**ACTIVITY**
This exercise calls for duplicating every entry below exactly, without the images.

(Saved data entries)
- Opening Delimiter -

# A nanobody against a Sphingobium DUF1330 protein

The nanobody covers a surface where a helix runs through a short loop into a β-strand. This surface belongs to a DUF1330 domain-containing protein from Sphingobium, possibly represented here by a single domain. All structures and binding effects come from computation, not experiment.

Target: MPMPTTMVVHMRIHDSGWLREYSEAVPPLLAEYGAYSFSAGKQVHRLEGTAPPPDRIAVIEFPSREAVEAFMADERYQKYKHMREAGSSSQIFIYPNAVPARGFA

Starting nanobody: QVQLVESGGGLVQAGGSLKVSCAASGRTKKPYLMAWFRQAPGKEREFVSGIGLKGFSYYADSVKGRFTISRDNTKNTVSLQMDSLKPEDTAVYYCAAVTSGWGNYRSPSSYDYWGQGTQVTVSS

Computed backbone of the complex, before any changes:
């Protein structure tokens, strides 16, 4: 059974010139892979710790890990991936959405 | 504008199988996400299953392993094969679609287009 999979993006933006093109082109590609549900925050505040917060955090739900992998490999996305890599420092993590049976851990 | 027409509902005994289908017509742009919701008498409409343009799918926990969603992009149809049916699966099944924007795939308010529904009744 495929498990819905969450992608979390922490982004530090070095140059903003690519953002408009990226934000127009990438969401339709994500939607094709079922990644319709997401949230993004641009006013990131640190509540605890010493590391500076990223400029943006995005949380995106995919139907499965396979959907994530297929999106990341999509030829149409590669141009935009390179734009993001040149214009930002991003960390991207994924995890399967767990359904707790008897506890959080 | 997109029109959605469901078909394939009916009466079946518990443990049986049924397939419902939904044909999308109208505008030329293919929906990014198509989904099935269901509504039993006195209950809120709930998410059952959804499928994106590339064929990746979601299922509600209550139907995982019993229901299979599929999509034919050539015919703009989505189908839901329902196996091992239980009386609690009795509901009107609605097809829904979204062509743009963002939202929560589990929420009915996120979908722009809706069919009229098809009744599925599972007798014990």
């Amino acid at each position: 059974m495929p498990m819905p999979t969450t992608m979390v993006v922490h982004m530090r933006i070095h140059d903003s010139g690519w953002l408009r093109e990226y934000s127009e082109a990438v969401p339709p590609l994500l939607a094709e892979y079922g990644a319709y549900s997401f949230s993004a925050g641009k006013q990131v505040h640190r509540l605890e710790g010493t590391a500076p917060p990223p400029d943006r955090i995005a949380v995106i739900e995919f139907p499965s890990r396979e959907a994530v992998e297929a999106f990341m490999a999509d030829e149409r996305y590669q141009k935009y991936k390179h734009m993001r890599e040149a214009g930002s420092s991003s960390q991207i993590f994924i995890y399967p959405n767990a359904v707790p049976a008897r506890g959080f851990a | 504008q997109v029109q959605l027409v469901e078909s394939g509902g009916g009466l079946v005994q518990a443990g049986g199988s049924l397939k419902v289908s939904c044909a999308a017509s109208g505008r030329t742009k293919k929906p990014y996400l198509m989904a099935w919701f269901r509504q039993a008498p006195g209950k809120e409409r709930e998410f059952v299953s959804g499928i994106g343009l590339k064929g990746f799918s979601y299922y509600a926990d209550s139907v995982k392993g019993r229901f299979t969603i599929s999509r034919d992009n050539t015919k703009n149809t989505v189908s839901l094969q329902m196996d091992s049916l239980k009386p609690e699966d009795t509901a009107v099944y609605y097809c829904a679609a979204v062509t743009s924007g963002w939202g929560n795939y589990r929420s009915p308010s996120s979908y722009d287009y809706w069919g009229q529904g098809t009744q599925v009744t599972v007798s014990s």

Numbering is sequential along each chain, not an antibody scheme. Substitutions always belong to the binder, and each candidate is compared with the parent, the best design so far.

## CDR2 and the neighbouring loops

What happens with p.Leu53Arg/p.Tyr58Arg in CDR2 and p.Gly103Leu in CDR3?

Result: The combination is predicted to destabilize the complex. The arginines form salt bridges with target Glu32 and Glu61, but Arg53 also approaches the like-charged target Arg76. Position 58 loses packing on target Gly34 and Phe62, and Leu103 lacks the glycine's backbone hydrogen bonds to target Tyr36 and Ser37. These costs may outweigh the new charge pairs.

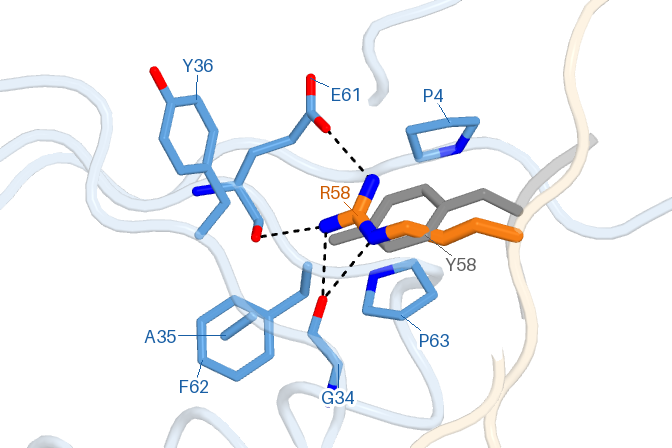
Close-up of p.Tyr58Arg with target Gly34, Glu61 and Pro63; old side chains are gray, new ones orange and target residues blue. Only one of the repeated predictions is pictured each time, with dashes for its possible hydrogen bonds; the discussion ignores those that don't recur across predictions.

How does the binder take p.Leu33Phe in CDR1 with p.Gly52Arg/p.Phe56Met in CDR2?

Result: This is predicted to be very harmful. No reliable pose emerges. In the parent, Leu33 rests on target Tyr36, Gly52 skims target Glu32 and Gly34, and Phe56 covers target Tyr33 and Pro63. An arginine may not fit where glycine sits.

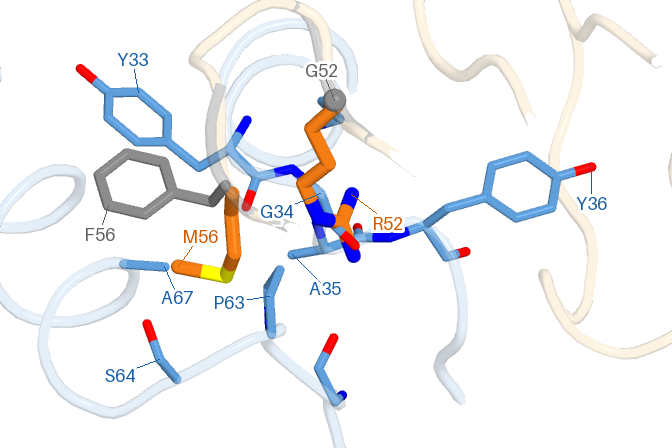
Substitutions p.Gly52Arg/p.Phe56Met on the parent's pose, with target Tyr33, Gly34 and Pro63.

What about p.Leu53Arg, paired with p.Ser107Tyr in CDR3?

- Closing Delimiter -

**YOUR SOLUTION**
# A nanobody against a Sphingobium DUF1330 protein

The nanobody covers a surface where a helix runs through a short loop into a β-strand. This surface belongs to a DUF1330 domain-containing protein from Sphingobium, possibly represented here by a single domain. All structures and binding effects come from computation, not experiment.

Target: MPMPTTMVVHMRIHDSGWLREYSEAVPPLLAEYGAYSFSAGKQVHRLEGTAPPPDRIAVIEFPSREAVEAFMADERYQKYKHMREAGSSSQIFIYPNAVPARGFA

Starting nanobody: QVQLVESGGGLVQAGGSLKVSCAASGRTKKPYLMAWFRQAPGKEREFVSGIGLKGFSYYADSVKGRFTISRDNTKNTVSLQMDSLKPEDTAVYYCAAVTSGWGNYRSPSSYDYWGQGTQVTVSS

Computed backbone of the complex, before any changes:
């Protein structure tokens, strides 16, 4: 059974010139892979710790890990991936959405 | 504008199988996400299953392993094969679609287009 999979993006933006093109082109590609549900925050505040917060955090739900992998490999996305890599420092993590049976851990 | 027409509902005994289908017509742009919701008498409409343009799918926990969603992009149809049916699966099944924007795939308010529904009744 495929498990819905969450992608979390922490982004530090070095140059903003690519953002408009990226934000127009990438969401339709994500939607094709079922990644319709997401949230993004641009006013990131640190509540605890010493590391500076990223400029943006995005949380995106995919139907499965396979959907994530297929999106990341999509030829149409590669141009935009390179734009993001040149214009930002991003960390991207994924995890399967767990359904707790008897506890959080 | 997109029109959605469901078909394939009916009466079946518990443990049986049924397939419902939904044909999308109208505008030329293919929906990014198509989904099935269901509504039993006195209950809120709930998410059952959804499928994106590339064929990746979601299922509600209550139907995982019993229901299979599929999509034919050539015919703009989505189908839901329902196996091992239980009386609690009795509901009107609605097809829904979204062509743009963002939202929560589990929420009915996120979908722009809706069919009229098809009744599925599972007798014990």
């Amino acid at each position: 059974m495929p498990m819905p999979t969450t992608m979390v993006v922490h982004m530090r933006i070095h140059d903003s010139g690519w953002l408009r093109e990226y934000s127009e082109a990438v969401p339709p590609l994500l939607a094709e892979y079922g990644a319709y549900s997401f949230s993004a925050g641009k006013q990131v505040h640190r509540l605890e710790g010493t590391a500076p917060p990223p400029d943006r955090i995005a949380v995106i739900e995919f139907p499965s890990r396979e959907a994530v992998e297929a999106f990341m490999a999509d030829e149409r996305y590669q141009k935009y991936k390179h734009m993001r890599e040149a214009g930002s420092s991003s960390q991207i993590f994924i995890y399967p959405n767990a359904v707790p049976a008897r506890g959080f851990a | 504008q997109v029109q959605l027409v469901e078909s394939g509902g009916g009466l079946v005994q518990a443990g049986g199988s049924l397939k419902v289908s939904c044909a999308a017509s109208g505008r030329t742009k293919k929906p990014y996400l198509m989904a099935w919701f269901r509504q039993a008498p006195g209950k809120e409409r709930e998410f059952v299953s959804g499928i994106g343009l590339k064929g990746f799918s979601y299922y509600a926990d209550s139907v995982k392993g019993r229901f299979t969603i599929s999509r034919d992009n050539t015919k703009n149809t989505v189908s839901l094969q329902m196996d091992s049916l239980k009386p609690e699966d009795t509901a009107v099944y609605y097809c829904a679609a979204v062509t743009s924007g963002w939202g929560n795939y589990r929420s009915p308010s996120s979908y722009d287009y809706w069919g009229q529904g098809t009744q599925v009744t599972v007798s014990s």

Numbering is sequential along each chain, not an antibody scheme. Substitutions always belong to the binder, and each candidate is compared with the parent, the best design so far.

## CDR2 and the neighbouring loops

What happens with p.Leu53Arg/p.Tyr58Arg in CDR2 and p.Gly103Leu in CDR3?

Result: The combination is predicted to destabilize the complex. The arginines form salt bridges with target Glu32 and Glu61, but Arg53 also approaches the like-charged target Arg76. Position 58 loses packing on target Gly34 and Phe62, and Leu103 lacks the glycine's backbone hydrogen bonds to target Tyr36 and Ser37. These costs may outweigh the new charge pairs.

Close-up of p.Tyr58Arg with target Gly34, Glu61 and Pro63; old side chains are gray, new ones orange and target residues blue. Only one of the repeated predictions is pictured each time, with dashes for its possible hydrogen bonds; the discussion ignores those that don't recur across predictions.

How does the binder take p.Leu33Phe in CDR1 with p.Gly52Arg/p.Phe56Met in CDR2?

Result: This is predicted to be very harmful. No reliable pose emerges. In the parent, Leu33 rests on target Tyr36, Gly52 skims target Glu32 and Gly34, and Phe56 covers target Tyr33 and Pro63. An arginine may not fit where glycine sits.

Substitutions p.Gly52Arg/p.Phe56Met on the parent's pose, with target Tyr33, Gly34 and Pro63.

What about p.Leu53Arg, paired with p.Ser107Tyr in CDR3?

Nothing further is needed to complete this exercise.